- _Task prompt_
The following data has a line with "The starting minibinder, 66" and a line with "Structure prediction before". Write out exactly those lines and all the lines between them.

+---+

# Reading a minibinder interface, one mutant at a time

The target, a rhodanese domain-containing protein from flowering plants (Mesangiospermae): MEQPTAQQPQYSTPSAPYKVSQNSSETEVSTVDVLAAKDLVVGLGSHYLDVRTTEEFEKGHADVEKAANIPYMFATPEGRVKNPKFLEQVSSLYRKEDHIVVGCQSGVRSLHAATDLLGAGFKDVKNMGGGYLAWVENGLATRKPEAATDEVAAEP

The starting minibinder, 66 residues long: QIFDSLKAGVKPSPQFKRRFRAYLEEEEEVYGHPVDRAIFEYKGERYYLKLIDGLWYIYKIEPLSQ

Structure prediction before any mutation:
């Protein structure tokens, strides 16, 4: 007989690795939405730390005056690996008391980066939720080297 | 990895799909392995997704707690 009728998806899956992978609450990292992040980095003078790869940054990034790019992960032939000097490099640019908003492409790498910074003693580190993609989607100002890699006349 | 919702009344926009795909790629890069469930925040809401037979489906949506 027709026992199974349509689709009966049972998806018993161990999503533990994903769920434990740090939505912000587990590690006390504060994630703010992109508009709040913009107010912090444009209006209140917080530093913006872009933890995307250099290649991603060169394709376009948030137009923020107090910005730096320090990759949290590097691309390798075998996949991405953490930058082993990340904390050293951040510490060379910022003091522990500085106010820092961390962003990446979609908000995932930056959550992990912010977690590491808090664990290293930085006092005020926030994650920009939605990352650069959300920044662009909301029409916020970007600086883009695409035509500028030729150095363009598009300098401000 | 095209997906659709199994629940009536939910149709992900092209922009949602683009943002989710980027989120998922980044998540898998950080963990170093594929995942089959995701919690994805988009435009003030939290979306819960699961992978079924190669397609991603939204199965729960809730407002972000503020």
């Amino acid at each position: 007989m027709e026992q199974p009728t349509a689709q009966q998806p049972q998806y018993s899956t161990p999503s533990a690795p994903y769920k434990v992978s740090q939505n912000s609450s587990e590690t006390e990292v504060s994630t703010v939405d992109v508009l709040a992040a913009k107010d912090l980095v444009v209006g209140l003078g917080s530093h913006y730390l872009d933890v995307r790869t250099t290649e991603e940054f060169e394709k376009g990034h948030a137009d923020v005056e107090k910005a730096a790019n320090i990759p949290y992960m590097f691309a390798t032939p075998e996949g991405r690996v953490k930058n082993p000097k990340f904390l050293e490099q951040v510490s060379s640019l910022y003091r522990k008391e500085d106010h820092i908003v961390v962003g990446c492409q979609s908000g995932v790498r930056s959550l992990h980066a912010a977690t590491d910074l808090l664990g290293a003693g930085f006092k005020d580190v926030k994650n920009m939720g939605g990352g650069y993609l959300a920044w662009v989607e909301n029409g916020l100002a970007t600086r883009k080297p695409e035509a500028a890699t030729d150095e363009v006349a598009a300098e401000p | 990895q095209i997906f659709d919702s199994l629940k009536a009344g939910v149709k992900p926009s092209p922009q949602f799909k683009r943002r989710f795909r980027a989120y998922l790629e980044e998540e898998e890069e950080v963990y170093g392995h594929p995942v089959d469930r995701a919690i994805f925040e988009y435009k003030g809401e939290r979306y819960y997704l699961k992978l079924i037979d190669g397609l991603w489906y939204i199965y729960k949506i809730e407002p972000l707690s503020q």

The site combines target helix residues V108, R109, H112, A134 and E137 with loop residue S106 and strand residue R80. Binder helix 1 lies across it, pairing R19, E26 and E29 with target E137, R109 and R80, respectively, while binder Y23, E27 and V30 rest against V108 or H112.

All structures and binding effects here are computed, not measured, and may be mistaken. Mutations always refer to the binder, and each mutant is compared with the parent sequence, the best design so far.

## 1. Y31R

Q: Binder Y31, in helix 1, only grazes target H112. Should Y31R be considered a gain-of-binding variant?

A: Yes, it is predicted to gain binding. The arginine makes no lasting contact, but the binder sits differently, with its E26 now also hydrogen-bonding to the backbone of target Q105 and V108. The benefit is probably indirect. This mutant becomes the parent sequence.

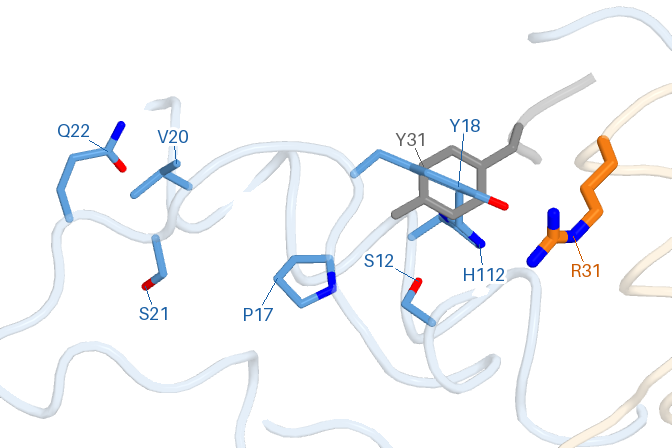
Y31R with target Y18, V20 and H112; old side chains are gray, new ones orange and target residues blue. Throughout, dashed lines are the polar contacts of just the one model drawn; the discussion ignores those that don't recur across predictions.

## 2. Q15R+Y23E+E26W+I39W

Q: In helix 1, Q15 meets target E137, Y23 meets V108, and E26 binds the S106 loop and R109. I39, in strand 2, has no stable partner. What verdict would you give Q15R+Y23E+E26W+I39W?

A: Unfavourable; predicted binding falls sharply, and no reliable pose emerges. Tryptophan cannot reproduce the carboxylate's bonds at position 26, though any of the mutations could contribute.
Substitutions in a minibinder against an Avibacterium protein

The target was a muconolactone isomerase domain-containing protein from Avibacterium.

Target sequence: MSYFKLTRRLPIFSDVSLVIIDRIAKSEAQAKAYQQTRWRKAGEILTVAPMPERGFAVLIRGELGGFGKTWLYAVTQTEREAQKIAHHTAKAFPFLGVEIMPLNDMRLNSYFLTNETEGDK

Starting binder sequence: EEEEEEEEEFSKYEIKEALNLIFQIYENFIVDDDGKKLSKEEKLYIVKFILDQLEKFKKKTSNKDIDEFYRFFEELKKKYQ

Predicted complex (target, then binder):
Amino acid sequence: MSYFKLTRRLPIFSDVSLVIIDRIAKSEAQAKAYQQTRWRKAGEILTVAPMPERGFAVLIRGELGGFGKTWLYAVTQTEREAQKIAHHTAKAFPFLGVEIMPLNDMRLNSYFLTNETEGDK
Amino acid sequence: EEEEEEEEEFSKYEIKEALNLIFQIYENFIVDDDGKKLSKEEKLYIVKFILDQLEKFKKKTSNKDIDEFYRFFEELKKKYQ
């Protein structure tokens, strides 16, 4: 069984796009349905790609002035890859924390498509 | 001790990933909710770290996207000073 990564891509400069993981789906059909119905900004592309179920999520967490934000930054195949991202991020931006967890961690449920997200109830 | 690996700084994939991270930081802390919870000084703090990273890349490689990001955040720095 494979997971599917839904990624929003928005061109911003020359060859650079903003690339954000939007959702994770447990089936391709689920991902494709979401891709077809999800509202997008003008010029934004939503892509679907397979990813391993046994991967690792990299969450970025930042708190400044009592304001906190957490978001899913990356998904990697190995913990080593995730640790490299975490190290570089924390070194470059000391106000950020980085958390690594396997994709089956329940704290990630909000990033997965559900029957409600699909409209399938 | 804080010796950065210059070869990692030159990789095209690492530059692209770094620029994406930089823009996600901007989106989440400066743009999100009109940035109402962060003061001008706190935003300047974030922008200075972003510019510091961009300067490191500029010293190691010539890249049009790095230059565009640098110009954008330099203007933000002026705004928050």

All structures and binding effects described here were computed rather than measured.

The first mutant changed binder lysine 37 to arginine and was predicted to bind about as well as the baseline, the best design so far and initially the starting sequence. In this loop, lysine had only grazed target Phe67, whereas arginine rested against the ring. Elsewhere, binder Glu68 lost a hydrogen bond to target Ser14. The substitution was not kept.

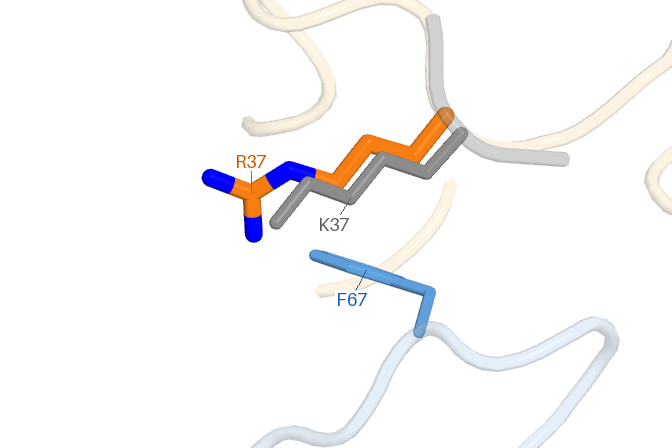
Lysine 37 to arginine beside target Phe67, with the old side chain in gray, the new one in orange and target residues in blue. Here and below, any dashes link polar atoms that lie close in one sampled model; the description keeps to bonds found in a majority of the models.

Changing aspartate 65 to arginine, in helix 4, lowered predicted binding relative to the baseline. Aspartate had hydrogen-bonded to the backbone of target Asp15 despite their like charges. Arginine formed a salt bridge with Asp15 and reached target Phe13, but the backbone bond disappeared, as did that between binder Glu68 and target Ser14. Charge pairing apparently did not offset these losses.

+---+

- _Answer space_
The starting minibinder, 66 residues long: QIFDSLKAGVKPSPQFKRRFRAYLEEEEEVYGHPVDRAIFEYKGERYYLKLIDGLWYIYKIEPLSQ

Structure prediction before any mutation:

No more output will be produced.